High Education Minister to create professor jobs ‘only for women’ to tackle gender bias


by Jennifer McShane
11th Nov 2018

The Sunday Independent reports this morning that the Minister for Higher Education, Mary Mitchell O’Connor is attempting to tackle gender bias head on in universities and third level colleges with the start of a new initiative to make some professorships open to women only.

The move is being done, according to the minister, in conjunction with the Department of Education, to address the persistent gender inequality at senior levels in universities and third level colleges and also to counter “paltry” proportion of women in senior third level positions.

The minister said that some may view the the female-only professorships as “jobs for the girls,” but  explained that she has no plans to apologise for what she feels is her responsibility to help “to make the third-level sector an equal one.”

Mary Mitchell O’Connor. Photo via Twitter

She added that she does expect there to be some backlash to the move, but hopes that it will only be minor.

She reportedly plans to formally launch her initiative tomorrow, when she publishes an action plan by the Department of Education’s gender equality task force.

Her plan will, she says, set out a number of “radical changes” to ensure a more equal playing field for women.

“As Minister for Higher Education, in conjunction with the Department of Education, I am creating female-only professorial posts within our universities and Institutes of Technologies.
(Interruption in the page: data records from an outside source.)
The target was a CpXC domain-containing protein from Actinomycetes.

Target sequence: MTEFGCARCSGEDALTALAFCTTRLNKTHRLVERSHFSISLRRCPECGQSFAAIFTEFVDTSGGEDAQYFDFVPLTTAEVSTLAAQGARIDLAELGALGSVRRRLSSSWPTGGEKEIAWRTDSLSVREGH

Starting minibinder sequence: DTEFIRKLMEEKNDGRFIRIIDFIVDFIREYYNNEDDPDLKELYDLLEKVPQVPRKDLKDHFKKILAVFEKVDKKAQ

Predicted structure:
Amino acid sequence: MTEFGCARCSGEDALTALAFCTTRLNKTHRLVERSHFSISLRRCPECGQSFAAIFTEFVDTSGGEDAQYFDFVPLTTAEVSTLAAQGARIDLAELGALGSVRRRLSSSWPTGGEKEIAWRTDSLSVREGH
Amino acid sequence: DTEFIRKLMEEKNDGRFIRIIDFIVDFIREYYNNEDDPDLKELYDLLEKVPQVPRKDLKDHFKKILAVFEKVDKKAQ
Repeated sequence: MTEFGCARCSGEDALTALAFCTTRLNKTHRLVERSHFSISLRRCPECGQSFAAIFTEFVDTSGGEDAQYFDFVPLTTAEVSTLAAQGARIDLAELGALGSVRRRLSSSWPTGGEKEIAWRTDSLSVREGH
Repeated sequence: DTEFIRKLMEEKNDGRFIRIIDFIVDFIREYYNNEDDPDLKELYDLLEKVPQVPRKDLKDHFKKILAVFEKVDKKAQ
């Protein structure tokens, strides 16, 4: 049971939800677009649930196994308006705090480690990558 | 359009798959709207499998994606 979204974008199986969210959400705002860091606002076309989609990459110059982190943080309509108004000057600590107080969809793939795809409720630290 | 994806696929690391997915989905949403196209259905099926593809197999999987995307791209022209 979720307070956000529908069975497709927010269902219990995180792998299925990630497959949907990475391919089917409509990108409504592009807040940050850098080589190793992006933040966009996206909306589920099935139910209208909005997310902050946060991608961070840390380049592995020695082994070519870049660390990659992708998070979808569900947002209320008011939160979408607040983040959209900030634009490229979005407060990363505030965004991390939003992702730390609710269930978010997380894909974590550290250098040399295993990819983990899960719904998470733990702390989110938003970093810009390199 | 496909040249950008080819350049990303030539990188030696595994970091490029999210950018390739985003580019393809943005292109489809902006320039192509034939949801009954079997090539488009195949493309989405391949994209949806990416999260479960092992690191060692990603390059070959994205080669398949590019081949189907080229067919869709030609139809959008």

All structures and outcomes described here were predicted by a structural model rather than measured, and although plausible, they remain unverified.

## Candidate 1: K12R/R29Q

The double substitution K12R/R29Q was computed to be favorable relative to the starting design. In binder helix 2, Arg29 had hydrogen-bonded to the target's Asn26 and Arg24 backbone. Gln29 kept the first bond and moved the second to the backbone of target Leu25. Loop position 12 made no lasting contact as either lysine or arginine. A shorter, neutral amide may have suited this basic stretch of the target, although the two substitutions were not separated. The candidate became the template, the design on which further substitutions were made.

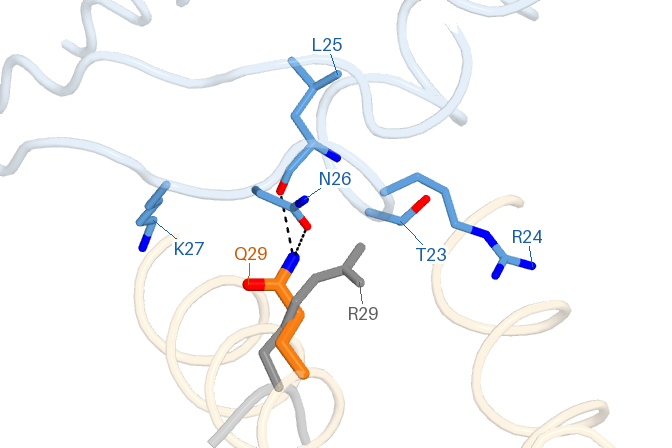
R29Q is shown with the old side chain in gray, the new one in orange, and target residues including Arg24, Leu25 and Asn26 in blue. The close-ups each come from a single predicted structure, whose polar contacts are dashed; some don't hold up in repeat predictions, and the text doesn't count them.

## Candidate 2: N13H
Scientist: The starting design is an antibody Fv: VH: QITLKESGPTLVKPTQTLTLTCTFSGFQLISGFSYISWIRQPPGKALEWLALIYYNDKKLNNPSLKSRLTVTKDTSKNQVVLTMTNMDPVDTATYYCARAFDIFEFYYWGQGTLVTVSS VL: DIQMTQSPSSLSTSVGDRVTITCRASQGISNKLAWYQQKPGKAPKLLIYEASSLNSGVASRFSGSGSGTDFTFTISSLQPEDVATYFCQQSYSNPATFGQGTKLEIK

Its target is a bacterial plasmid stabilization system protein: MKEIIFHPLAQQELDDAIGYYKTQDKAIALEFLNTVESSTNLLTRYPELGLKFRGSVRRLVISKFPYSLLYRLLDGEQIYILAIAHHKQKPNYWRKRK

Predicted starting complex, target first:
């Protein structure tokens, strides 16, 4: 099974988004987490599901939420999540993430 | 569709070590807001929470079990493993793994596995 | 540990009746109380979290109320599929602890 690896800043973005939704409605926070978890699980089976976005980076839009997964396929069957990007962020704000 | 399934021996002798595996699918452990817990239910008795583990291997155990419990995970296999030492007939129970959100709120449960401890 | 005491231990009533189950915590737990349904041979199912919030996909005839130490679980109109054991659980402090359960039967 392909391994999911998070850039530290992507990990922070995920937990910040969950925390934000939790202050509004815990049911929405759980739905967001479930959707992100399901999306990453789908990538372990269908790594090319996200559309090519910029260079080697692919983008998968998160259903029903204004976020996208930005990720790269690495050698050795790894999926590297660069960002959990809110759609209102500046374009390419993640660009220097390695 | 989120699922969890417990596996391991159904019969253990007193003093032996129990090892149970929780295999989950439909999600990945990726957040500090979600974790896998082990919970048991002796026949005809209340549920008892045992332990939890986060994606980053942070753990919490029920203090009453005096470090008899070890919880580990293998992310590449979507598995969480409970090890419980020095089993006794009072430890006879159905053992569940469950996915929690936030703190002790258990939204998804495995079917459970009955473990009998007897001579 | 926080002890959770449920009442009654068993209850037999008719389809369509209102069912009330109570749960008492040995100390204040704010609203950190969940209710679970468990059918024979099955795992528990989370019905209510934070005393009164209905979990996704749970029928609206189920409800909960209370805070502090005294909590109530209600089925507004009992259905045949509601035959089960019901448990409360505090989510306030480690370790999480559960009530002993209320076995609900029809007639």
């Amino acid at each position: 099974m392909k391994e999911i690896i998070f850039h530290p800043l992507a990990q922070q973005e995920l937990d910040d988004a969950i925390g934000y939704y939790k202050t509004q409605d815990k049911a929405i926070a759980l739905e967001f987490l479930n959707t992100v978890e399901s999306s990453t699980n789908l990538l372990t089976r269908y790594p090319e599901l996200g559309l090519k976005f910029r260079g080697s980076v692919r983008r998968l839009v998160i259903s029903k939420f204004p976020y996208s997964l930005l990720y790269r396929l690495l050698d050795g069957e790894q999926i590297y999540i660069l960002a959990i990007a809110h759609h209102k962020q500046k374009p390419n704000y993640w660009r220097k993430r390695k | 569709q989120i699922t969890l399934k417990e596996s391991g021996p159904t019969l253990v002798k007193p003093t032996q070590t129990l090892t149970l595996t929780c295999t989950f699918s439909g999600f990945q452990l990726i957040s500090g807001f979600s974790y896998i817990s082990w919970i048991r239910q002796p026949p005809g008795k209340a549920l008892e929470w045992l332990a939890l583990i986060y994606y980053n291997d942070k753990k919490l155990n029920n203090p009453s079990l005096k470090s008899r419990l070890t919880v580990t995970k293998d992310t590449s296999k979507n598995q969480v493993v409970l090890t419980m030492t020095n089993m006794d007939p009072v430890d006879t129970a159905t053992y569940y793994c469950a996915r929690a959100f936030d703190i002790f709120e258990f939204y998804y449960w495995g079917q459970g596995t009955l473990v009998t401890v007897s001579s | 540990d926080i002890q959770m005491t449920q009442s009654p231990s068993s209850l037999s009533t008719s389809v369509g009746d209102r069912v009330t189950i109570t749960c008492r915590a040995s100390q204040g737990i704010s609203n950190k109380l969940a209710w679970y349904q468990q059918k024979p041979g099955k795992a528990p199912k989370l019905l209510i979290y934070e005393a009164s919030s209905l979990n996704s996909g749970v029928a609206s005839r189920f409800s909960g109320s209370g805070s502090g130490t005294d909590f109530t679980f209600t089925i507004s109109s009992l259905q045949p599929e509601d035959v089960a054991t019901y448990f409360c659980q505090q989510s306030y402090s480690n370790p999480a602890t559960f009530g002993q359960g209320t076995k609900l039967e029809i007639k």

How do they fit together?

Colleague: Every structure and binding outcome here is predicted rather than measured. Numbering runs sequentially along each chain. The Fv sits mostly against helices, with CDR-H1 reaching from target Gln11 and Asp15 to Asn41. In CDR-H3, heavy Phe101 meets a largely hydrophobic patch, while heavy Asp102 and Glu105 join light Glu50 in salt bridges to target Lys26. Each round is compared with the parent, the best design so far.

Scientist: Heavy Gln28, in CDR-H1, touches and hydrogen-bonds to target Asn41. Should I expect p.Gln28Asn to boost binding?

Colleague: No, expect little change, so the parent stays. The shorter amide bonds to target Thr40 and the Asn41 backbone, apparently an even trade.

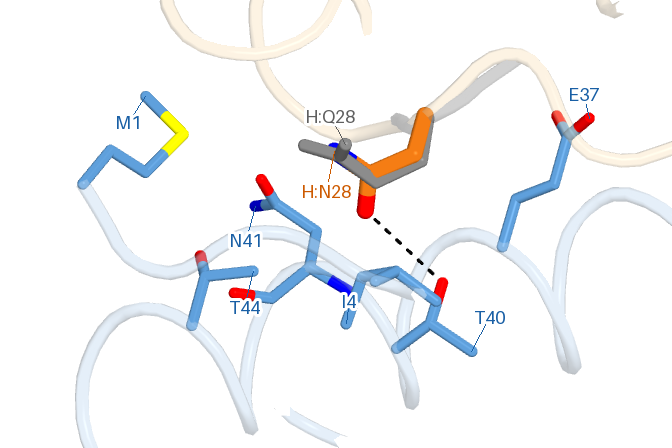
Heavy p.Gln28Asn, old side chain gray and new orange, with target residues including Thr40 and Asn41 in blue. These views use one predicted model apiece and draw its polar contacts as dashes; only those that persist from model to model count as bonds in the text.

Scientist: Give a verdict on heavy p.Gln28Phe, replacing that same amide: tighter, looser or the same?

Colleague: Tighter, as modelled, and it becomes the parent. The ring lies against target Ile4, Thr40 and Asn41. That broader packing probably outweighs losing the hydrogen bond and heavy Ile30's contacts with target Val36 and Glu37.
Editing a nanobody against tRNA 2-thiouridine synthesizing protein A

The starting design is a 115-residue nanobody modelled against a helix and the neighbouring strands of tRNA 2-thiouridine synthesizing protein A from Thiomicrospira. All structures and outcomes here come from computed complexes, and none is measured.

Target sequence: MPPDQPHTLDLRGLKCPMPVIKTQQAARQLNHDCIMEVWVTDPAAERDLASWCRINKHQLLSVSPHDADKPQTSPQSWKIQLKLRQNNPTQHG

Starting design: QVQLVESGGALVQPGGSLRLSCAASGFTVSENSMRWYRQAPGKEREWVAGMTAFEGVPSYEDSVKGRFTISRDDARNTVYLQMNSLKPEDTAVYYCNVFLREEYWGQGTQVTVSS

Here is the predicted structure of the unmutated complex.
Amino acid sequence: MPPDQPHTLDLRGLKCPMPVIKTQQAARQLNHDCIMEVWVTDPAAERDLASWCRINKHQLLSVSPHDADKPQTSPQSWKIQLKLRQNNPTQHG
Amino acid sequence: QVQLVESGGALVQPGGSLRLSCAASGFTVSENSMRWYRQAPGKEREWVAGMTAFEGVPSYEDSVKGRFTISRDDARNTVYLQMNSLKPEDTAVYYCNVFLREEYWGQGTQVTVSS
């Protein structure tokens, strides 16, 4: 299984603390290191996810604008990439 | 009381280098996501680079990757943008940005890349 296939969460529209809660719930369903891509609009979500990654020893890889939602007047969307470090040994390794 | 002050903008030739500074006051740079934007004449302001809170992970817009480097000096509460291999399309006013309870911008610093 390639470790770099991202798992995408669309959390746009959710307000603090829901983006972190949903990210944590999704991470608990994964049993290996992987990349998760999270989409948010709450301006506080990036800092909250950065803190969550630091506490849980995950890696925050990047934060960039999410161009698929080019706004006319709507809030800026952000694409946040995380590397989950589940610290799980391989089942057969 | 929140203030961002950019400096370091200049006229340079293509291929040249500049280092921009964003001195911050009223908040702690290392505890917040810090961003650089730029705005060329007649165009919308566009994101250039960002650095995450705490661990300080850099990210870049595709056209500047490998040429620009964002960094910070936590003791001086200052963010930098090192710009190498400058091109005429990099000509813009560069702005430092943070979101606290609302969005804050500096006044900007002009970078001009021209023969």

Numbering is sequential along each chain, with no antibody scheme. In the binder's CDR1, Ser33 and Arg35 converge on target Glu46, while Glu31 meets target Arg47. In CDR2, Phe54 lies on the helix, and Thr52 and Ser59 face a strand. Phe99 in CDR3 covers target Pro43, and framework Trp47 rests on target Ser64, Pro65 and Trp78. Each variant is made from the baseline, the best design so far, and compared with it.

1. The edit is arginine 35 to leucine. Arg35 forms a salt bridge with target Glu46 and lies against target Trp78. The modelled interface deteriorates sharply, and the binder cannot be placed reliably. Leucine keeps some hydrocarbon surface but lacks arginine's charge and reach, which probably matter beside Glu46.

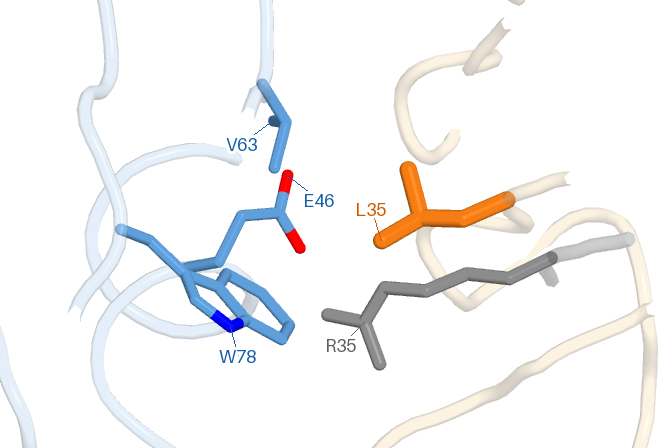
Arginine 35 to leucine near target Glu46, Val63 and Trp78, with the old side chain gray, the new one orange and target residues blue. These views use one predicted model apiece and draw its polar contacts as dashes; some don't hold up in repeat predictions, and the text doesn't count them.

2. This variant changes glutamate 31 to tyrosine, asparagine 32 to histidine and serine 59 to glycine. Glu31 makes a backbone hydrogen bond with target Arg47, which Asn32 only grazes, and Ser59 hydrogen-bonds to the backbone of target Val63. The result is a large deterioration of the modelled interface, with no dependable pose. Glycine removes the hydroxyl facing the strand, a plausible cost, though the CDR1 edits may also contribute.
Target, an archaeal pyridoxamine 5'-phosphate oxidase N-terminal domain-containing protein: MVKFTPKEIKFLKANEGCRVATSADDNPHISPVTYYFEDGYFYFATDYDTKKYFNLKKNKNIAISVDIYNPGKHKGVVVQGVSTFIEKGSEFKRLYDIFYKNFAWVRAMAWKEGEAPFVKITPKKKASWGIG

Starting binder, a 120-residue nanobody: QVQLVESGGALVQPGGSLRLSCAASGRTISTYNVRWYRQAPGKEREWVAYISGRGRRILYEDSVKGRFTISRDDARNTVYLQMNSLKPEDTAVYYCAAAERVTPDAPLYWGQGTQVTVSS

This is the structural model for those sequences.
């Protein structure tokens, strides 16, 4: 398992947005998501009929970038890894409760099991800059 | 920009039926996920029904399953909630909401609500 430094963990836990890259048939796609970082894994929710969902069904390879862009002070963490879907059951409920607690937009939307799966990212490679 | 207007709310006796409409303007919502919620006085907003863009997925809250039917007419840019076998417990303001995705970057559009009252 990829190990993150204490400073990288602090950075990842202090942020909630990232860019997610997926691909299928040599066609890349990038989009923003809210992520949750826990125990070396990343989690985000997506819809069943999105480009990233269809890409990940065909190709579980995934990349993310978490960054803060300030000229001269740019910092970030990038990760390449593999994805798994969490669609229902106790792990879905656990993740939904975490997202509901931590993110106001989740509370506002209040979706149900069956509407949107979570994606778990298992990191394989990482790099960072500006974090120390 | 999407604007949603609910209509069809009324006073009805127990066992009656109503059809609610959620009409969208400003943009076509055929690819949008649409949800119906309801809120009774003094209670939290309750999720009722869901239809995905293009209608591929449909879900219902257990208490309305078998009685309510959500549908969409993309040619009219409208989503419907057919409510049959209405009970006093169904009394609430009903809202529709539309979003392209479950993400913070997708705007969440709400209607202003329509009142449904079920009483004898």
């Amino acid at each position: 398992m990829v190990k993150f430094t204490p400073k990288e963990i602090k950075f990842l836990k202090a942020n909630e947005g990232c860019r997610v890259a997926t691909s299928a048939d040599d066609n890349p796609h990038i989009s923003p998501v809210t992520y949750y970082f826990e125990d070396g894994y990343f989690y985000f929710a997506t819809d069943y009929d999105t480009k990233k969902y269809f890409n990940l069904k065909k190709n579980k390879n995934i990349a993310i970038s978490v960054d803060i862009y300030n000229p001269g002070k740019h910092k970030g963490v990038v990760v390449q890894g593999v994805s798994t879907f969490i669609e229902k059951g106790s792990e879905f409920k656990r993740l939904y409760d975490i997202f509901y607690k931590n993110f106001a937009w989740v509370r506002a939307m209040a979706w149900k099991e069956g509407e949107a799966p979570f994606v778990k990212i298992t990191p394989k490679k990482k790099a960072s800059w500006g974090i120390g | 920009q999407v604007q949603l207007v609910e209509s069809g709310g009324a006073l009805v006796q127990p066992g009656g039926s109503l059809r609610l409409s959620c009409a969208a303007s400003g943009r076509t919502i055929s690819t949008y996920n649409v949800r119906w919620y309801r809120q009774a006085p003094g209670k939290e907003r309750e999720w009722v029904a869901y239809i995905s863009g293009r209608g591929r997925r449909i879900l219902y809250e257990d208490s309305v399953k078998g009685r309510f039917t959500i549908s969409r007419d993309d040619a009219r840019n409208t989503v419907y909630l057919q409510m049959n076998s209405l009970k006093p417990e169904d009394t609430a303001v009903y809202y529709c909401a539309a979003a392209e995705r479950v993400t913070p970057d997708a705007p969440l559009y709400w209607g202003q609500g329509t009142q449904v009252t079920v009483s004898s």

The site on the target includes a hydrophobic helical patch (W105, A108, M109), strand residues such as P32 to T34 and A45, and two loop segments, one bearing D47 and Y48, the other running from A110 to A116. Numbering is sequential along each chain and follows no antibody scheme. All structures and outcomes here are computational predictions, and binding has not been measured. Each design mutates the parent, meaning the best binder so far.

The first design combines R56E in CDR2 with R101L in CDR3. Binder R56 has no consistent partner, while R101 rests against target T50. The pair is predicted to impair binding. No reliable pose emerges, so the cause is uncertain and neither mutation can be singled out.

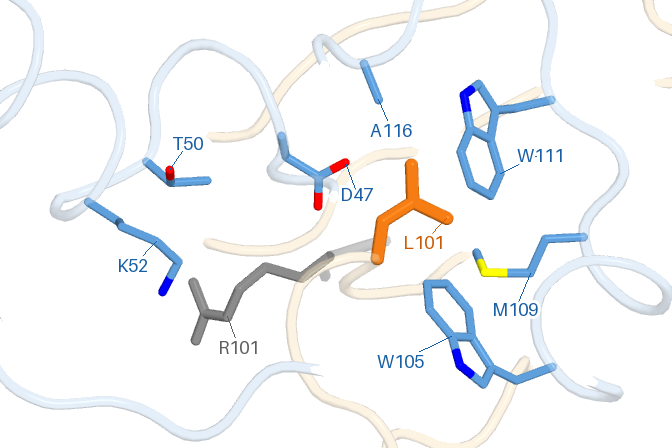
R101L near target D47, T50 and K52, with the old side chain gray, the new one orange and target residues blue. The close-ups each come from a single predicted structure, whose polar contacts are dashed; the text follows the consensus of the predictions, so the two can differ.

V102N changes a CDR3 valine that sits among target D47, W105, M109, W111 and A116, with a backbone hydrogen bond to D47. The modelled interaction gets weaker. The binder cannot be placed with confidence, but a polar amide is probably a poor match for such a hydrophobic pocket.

This is just one of a myriad of  initiatives that will address and improve on the paltry proportion of women in senior third-level positions,” she writes in the Sunday Independent today.

Interestingly, a poll over on TheJournal.ie this morning indicates that only just over 23% think the move is a good idea, while over 70% said they don’t agree with it.

A report last year detailing CSO figures said that even without tackling the inequality of jobs in various fields, the gender pay gap as it stands is widening in Ireland. Figures revealed the gap has increased by 2%, showing women’s educational strides (it’s women that continue to dominate the sectors of education, health and welfare) are not translating to pay.